Fired! Joe Paterno’s Long Coaching Career at Penn State is Officially Over

It's official. Joe Paterno is fired and will not coach final games of the season.

This is an official update of the Penn State sex scandal that has rocked collegiate sports as of late.

Just earlier today, it was announced that Joe Paterno will coach until season’s end. Now that is not the case as Penn State officially pulls the trigger on something that maybe should have happened a week ago. They decided to fire Joe Paterno, Penn State’s head coach of the past 46 years. Penn State’s president Graham Spanier was also served his walking papers by the university.

They’re both out at Penn State in the wake of a disturbing child sex abuse scandal involving former assistant coach Jerry Sandusky.

Paterno has been besieged by criticism since Jerry Sandusky, his former defensive coordinator, was charged over the weekend with 40 criminal counts of molesting eight young boys between 1994 and 2009 through his charitable foundation for at-risk youths, The Second Mile. Sandusky is free on bail and has a Dec. 7 court hearing.

Athletic director Tim Curley and vice president Gary Schultz were charged Monday with failing to notify authorities after an eyewitness reported a 2002 assault. The two will seek to have the charges dismissed, their lawyers said. Curley requested to be placed on administrative leave so he could devote time to his defense, and Schultz will be going back into retirement, the school announced.

The U.S. Department of Education said Wednesday it would investigate whether Penn State violated federal law requiring the disclosure of criminal offenses on campus and warnings of crimes posing a threat to the community in its handling of the allegations.

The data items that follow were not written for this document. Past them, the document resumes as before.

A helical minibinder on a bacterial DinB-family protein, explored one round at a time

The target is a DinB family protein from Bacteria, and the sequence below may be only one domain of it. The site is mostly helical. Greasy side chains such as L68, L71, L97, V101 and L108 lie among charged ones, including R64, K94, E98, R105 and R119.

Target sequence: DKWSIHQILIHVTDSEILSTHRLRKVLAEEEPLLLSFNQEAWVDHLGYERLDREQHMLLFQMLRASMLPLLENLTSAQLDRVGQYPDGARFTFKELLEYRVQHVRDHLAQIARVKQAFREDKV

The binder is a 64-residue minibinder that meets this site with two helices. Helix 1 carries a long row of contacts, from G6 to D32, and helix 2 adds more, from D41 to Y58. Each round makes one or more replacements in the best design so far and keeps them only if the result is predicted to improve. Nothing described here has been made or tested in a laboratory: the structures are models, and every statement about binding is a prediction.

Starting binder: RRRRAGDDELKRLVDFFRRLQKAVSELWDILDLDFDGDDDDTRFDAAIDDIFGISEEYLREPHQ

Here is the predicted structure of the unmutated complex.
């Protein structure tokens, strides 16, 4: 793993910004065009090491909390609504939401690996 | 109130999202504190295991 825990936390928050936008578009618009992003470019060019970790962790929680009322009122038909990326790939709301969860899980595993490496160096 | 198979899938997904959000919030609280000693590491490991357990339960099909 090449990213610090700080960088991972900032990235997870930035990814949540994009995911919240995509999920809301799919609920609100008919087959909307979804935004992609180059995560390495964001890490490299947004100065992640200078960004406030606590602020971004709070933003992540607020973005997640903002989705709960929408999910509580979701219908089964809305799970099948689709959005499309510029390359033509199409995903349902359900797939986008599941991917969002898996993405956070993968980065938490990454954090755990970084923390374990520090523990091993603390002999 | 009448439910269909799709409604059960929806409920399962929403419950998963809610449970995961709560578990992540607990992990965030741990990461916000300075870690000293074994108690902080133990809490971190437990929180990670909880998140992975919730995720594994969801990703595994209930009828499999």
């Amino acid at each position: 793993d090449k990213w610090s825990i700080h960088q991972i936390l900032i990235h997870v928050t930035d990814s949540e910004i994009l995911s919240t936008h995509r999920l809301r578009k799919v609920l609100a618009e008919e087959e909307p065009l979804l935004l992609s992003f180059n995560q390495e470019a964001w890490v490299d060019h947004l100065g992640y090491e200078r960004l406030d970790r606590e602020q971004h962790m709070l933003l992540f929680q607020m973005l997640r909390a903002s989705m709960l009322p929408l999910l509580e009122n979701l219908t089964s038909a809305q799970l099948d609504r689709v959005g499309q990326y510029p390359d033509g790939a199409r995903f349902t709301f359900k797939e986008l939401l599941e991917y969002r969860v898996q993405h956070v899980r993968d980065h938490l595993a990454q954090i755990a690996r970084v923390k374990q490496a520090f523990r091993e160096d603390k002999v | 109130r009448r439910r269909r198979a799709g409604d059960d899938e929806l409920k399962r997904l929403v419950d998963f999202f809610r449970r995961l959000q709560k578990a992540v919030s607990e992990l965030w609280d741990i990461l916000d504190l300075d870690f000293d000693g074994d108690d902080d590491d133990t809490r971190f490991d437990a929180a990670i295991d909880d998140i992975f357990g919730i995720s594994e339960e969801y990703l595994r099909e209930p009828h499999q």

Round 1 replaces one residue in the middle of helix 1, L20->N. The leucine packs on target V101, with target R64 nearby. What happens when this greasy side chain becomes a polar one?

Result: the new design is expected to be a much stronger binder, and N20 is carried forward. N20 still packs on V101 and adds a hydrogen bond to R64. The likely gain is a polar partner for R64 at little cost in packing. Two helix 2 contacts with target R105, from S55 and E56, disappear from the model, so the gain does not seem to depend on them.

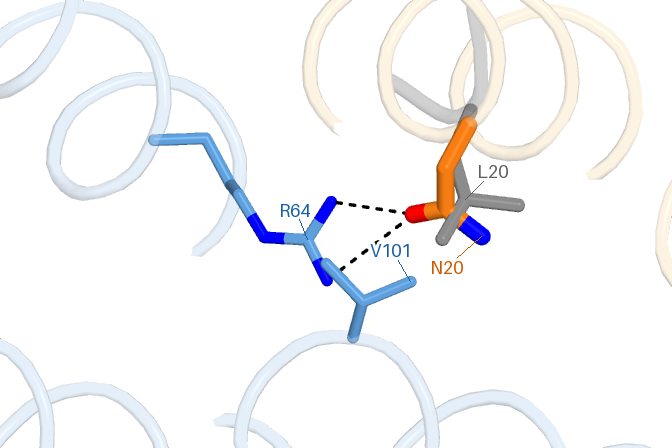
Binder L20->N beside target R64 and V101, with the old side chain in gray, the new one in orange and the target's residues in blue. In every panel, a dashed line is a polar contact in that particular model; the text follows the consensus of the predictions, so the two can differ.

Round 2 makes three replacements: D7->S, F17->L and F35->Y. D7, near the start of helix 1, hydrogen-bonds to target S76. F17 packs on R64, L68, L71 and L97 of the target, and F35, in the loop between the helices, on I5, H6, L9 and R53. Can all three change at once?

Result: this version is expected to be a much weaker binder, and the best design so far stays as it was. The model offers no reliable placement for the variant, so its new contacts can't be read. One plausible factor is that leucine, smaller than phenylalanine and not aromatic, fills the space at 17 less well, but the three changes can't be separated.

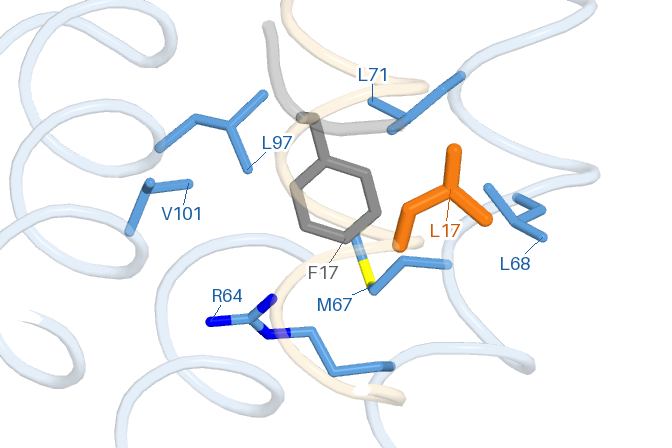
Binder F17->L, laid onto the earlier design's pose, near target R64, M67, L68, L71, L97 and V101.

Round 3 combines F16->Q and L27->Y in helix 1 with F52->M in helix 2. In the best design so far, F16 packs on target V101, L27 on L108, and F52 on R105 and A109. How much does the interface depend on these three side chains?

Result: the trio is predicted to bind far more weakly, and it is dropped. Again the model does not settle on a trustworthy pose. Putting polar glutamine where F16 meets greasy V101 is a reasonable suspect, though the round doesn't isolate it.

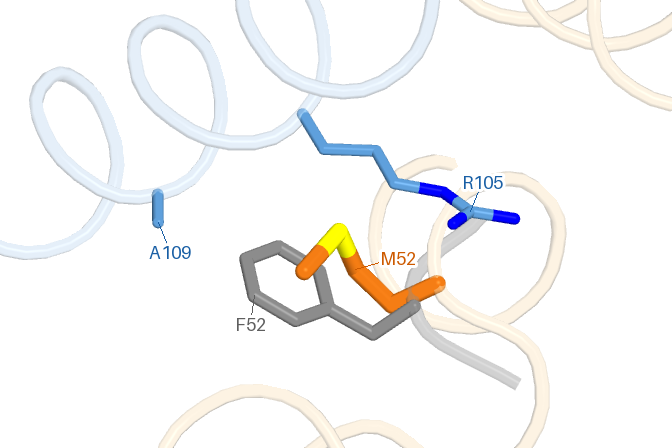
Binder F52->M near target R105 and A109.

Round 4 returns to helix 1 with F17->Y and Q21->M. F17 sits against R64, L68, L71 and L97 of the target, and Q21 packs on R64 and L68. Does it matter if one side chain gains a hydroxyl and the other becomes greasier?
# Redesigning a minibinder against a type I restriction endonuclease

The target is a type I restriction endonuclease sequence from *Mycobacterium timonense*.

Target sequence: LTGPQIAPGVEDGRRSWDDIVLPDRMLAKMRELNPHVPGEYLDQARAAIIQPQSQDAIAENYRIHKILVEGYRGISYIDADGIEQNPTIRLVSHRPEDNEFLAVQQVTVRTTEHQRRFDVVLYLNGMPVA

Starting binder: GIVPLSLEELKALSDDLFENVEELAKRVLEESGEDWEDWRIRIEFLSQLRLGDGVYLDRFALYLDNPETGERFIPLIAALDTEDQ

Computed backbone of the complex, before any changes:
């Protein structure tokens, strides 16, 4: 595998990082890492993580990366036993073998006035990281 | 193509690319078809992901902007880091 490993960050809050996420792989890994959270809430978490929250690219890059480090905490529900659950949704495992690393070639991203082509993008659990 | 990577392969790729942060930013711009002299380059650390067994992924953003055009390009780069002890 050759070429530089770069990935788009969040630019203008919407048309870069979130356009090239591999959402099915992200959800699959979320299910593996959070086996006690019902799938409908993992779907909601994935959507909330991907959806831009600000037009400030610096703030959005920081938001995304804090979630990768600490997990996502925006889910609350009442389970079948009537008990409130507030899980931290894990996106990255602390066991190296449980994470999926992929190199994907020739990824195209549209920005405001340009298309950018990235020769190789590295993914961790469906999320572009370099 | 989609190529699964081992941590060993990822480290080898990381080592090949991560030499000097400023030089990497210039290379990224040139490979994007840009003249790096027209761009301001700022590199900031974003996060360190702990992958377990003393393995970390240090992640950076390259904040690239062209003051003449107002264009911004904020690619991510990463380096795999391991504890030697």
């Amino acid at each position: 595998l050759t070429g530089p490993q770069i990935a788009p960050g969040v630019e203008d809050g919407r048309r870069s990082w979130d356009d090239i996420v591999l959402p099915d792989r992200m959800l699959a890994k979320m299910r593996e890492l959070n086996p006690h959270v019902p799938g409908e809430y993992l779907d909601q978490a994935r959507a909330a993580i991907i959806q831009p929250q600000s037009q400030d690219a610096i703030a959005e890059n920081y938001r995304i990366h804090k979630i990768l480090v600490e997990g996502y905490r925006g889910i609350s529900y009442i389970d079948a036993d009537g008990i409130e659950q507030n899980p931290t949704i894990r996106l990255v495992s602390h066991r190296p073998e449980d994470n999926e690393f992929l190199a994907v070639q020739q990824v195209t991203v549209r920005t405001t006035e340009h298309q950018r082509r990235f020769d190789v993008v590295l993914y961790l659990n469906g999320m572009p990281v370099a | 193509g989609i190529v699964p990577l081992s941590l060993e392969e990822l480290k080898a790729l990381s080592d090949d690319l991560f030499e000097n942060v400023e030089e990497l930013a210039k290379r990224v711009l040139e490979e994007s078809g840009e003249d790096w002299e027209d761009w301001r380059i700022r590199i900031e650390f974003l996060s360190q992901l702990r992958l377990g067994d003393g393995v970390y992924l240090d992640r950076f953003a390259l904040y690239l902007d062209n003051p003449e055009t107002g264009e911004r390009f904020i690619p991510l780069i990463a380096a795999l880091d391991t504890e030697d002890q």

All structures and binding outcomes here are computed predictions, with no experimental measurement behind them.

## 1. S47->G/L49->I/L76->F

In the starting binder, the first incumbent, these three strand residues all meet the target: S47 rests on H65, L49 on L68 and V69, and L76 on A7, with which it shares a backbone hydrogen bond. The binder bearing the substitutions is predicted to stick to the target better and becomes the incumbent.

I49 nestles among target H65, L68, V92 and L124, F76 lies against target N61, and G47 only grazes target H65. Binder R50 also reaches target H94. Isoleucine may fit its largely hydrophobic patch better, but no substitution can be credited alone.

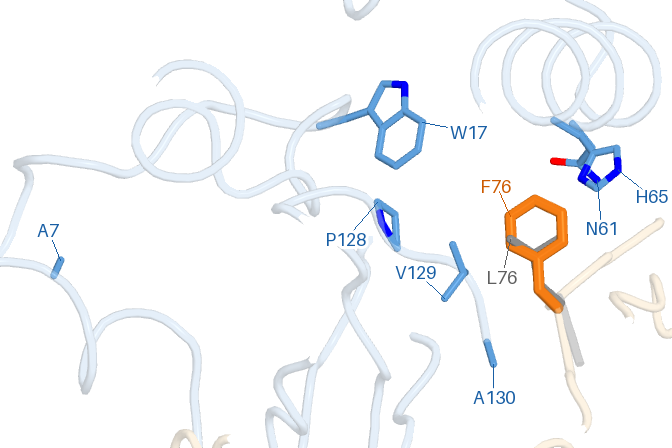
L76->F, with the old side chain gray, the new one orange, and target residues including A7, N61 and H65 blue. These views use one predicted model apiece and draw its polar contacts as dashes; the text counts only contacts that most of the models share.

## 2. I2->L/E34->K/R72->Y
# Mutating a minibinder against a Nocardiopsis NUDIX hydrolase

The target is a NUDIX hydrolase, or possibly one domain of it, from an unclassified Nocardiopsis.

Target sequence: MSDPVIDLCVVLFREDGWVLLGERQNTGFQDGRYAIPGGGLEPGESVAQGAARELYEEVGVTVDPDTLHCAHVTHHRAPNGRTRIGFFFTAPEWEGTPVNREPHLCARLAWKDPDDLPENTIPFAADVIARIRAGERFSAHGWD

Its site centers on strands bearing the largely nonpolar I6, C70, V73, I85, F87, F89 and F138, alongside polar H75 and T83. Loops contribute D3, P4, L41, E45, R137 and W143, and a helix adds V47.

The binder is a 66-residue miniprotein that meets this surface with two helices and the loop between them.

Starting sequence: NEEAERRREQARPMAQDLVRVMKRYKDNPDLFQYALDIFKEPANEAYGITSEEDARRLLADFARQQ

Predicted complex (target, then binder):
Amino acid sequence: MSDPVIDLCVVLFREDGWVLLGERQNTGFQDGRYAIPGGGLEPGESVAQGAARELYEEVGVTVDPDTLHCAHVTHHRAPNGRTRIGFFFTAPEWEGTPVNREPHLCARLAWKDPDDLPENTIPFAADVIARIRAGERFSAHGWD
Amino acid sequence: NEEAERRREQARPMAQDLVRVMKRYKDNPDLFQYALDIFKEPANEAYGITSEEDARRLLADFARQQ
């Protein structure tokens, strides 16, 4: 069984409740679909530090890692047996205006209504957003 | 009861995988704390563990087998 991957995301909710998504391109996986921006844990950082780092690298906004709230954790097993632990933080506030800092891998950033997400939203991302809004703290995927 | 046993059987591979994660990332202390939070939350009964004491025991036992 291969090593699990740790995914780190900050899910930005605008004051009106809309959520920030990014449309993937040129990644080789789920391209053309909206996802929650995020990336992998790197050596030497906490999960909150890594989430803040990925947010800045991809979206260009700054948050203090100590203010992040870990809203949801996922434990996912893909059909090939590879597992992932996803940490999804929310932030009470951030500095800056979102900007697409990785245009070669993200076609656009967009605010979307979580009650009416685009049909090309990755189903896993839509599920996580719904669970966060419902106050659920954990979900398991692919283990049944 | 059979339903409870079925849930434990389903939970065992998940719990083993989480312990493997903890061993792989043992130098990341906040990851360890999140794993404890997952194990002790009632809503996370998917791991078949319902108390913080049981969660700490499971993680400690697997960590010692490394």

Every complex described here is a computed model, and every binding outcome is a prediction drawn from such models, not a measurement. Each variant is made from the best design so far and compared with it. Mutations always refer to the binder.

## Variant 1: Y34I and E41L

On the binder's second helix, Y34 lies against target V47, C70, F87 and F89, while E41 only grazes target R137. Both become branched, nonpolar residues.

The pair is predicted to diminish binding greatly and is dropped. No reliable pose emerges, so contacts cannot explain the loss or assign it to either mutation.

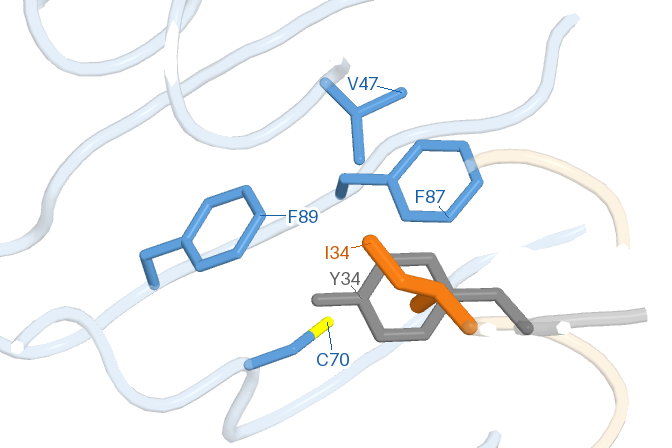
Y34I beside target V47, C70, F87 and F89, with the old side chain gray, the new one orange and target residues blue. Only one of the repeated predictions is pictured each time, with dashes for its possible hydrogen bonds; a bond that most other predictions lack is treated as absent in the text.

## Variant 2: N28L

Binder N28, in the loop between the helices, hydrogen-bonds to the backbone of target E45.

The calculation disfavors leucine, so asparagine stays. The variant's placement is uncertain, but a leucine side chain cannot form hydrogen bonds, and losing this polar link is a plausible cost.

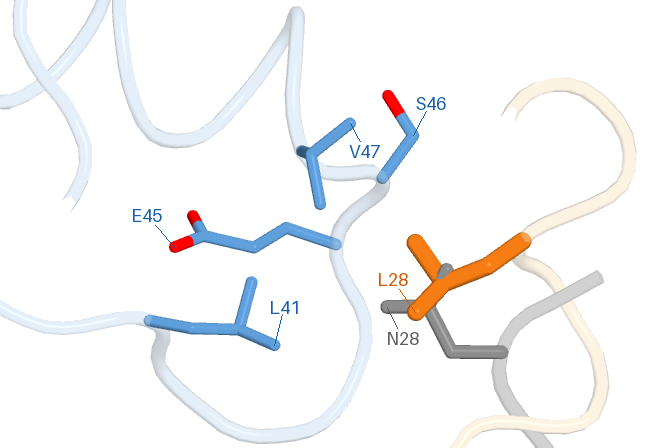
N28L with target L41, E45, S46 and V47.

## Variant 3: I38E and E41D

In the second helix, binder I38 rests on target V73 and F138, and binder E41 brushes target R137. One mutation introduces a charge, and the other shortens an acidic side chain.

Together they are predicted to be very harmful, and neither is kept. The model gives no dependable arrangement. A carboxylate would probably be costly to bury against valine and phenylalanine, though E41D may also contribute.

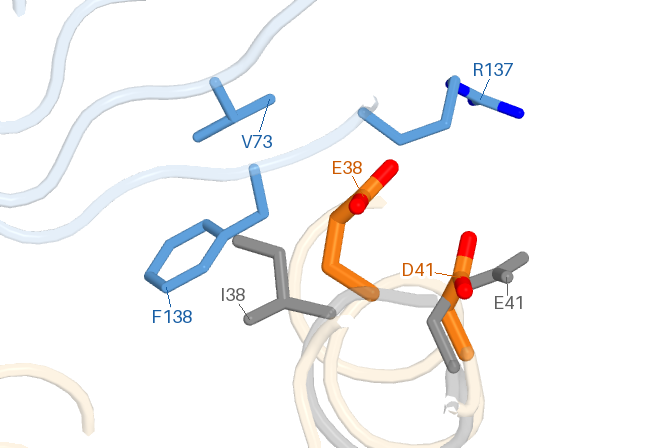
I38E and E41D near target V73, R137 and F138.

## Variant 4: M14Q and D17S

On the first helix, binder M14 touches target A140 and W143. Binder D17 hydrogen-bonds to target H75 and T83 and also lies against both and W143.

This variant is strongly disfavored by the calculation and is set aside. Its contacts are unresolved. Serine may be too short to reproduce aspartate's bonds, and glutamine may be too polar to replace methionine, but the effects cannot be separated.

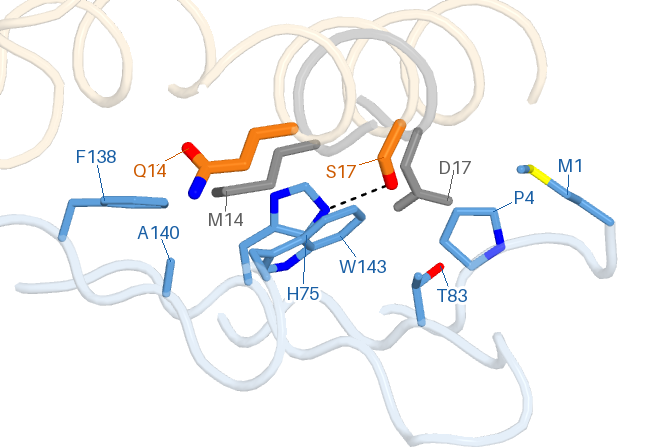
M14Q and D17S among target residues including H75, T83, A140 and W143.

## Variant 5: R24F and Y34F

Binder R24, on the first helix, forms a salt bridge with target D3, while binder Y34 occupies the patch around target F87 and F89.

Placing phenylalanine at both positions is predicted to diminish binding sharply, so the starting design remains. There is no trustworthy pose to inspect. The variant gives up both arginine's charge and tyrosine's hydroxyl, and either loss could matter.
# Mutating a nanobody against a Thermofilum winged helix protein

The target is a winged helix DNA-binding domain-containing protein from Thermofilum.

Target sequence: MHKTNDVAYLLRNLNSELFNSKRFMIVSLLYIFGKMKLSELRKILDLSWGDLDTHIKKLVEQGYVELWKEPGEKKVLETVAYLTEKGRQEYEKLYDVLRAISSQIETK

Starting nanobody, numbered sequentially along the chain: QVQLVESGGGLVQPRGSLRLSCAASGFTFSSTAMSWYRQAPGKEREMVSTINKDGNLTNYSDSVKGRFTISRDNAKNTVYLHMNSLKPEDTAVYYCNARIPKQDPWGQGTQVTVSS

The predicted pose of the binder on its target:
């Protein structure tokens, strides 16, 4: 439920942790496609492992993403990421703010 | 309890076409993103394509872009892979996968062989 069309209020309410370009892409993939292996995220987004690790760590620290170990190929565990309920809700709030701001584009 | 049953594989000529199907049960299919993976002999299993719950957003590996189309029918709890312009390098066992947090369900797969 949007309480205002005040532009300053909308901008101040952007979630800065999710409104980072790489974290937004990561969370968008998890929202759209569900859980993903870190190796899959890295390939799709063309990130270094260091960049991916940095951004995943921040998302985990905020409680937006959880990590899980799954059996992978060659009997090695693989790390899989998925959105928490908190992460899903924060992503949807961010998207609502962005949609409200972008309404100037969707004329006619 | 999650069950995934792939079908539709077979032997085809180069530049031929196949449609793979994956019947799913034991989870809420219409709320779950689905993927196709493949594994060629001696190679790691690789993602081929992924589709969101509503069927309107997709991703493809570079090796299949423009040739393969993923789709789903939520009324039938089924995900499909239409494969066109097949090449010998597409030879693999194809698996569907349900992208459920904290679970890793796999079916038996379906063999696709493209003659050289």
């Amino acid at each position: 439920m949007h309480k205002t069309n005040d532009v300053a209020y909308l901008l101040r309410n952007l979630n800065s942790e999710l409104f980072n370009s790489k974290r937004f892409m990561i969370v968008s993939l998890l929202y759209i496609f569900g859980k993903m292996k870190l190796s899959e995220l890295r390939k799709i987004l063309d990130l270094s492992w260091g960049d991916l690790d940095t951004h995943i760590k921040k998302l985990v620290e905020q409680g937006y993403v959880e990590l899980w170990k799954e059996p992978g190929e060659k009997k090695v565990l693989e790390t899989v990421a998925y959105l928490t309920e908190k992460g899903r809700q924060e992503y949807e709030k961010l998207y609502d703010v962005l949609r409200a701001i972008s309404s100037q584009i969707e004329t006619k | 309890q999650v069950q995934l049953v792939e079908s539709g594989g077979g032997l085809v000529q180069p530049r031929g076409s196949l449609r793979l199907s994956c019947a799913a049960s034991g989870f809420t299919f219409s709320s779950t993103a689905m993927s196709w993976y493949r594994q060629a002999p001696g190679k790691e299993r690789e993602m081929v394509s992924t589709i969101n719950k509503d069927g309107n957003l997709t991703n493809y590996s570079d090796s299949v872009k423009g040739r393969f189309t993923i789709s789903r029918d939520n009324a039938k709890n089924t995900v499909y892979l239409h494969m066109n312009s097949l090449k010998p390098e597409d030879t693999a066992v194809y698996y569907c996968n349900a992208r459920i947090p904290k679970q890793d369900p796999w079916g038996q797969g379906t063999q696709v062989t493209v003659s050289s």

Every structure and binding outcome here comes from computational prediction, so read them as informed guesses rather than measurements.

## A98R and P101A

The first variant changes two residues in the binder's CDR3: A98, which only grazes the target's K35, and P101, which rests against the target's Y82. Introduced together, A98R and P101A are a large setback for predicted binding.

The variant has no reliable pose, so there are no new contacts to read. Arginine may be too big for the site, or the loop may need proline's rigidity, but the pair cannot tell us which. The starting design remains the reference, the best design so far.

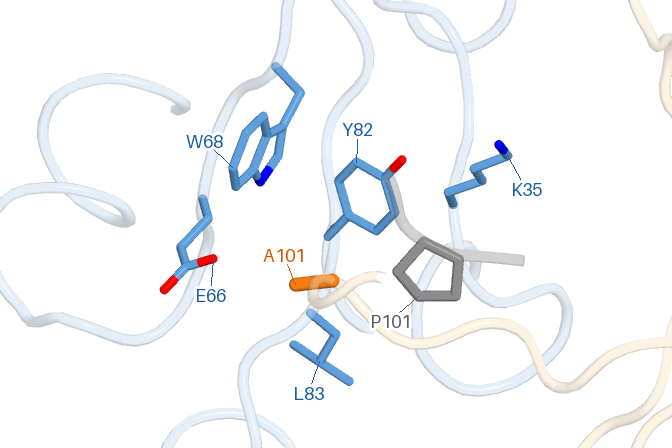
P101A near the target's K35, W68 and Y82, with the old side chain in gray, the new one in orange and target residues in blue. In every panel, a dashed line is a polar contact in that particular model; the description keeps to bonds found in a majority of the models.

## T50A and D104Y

U.S. Rep. Patrick Meehan, R-Pa., requested the Education Department’s involvement on Tuesday.

“If these allegations of sexual abuse are true then this is a horrible tragedy for those young boys. If it turns out that some people at the school knew of the abuse and did nothing or covered it up, that makes it even worse,” U.S. Education Secretary Arne Duncan said. “Schools and school officials have a legal and moral responsibility to protect children and young people from violence and abuse.”

Mark C. Sherburne, Curley’s acting replacement as AD, issued a statement Wednesday, saying the school is “devastated” by the allegations in the grand jury presentment against Sandusky.

“Our hearts go out to the children and their families,” he said.